有时候,明明前一夜他们还藏在某处废观后的柴房里,第二天一早,道门弟子便已能拿着符盘与罗盘,一路摸到三、四里外。
有时前脚刚翻过一处山坳,后脚便见路口黄纸起火,青烟逆卷,再然后,远处便已有持剑背符的人影踩着山道一路逼来。
甚至有那么两回,他们明明已将痕迹清得极干净,连血迹都拿沙土盖了,又顺着山涧走了足足半夜,结果第二日天将亮未亮时,迎面便撞上了一支灵宝派弟子结阵而来的小队。
若不是温韬眼疾手快,当场扔了两张不知道从哪儿摸来的遮机符,又强行领着众人反折入林,只怕那一次便要被彻底钉死在山坳里。
所以最后,他们索性反其道而行之。
不往外走,摸回了玄武山附近。
像兔子被鹰追得急了,不往平处钻,反倒回头往鹰巢附近的石缝里蹲。
听着荒唐,可有时越荒唐,越叫人想不到。
而温韬,显然也正是抓住了这一点。
他带着一行人东转西绕,先故意往南拉出一条长线,沿途留了几处极像仓促逃窜时留下来的痕迹,又在一条断崖下故布疑阵,甚至还拿不知从哪儿摸来的旧衣破布和血,做出几分“有人滚坠崖下”的假相。
待道门追兵大半被这些痕迹引着往外撒开之后,他才又一转头,带着众人从另一条根本不像路的石脊后绕回玄武山旁,再一点点摸进这龟峰下头的岩洞里。
洞外,温韬还布了些符与阵。
说不上多大场面,看上去甚至有些寒酸。
只是几截削得奇怪的木签,几片用血和朱砂鬼画符似的黄纸,几块嵌在石缝里的铜钱,还有一根被磨得发亮的细骨针,顺着洞口外那条最窄的石隙一路钉过去。

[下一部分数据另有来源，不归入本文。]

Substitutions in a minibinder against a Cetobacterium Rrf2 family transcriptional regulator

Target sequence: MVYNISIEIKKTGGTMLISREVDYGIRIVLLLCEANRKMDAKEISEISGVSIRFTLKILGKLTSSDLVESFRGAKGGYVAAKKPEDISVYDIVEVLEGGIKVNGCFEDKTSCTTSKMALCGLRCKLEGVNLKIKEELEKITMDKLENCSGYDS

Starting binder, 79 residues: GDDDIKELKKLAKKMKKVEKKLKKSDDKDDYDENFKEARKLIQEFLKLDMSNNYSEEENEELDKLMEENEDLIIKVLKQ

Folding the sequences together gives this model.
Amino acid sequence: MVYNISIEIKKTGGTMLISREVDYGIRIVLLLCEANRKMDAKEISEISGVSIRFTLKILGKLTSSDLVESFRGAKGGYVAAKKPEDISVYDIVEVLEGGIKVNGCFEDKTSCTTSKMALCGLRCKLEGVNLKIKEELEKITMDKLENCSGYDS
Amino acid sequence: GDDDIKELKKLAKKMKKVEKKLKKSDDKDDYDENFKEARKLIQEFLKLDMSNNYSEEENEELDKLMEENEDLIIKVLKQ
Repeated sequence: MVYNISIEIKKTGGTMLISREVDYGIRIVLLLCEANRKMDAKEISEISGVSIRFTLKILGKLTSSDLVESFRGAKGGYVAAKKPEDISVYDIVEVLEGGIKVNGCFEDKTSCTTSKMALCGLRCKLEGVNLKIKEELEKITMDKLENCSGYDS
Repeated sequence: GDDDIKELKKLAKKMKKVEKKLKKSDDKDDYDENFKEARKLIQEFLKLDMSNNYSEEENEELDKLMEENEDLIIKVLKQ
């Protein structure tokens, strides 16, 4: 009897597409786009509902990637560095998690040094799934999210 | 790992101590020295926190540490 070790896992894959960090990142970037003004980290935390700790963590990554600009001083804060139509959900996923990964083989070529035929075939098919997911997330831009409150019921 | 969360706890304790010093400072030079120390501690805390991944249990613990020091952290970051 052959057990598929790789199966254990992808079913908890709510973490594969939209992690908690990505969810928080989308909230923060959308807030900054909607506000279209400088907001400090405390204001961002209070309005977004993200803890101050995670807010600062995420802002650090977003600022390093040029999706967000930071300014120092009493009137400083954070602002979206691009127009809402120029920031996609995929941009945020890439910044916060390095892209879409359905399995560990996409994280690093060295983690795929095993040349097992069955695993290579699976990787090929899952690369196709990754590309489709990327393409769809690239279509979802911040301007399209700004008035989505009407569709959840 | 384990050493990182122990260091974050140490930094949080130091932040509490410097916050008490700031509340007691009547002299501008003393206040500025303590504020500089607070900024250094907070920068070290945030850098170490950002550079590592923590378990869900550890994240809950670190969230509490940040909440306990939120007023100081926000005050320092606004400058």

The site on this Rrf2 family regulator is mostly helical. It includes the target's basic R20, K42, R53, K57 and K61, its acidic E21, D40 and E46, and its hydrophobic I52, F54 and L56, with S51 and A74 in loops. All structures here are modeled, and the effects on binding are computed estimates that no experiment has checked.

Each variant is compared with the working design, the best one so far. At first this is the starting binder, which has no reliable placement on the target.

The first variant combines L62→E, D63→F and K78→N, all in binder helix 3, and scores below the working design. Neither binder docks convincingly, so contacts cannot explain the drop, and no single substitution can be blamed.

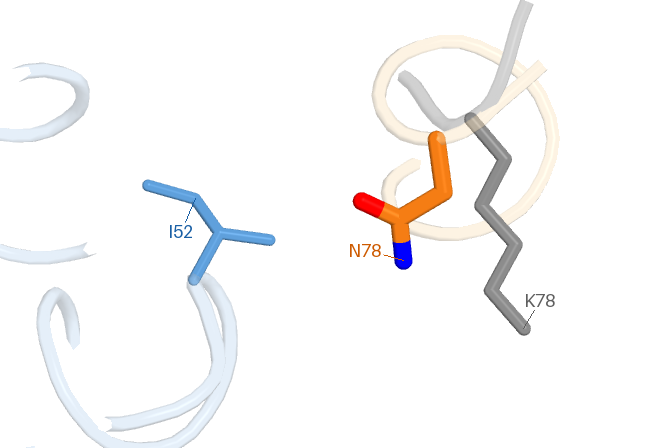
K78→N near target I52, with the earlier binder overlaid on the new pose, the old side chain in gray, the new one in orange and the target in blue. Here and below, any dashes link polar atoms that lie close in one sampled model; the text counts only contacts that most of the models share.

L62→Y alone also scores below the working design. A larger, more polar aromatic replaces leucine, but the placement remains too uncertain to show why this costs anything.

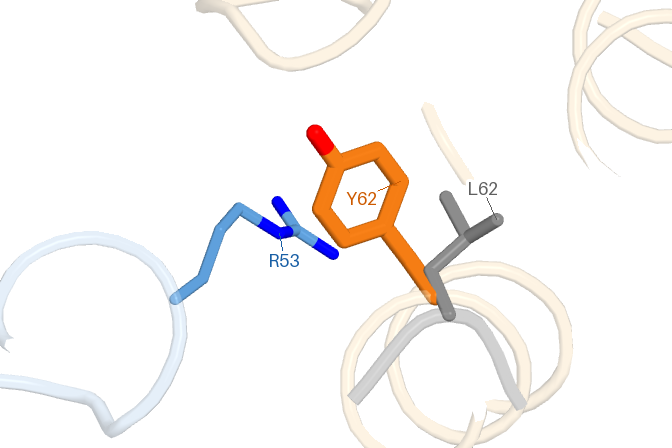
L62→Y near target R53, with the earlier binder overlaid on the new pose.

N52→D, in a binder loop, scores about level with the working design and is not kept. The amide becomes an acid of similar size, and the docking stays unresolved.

乍看像小孩子瞎玩,偏偏温韬自己却极认真,说这些东西可遮蔽气机,也可扰乱道门术算推演,未必能长久瞒住,但让那帮人一时三刻算不清方位,大抵还是够的。
至于有没有用——
眼下看,至少这些天,他们确实是暂且安稳下来了。
只是,这份安稳,也不是白来的。
因为这一行人,几乎个个带伤。
张子凡伤得极重。
他原本功力便只是小天位,算不得多么浑厚,又偏偏在天师府那一场局里伤得最为实在。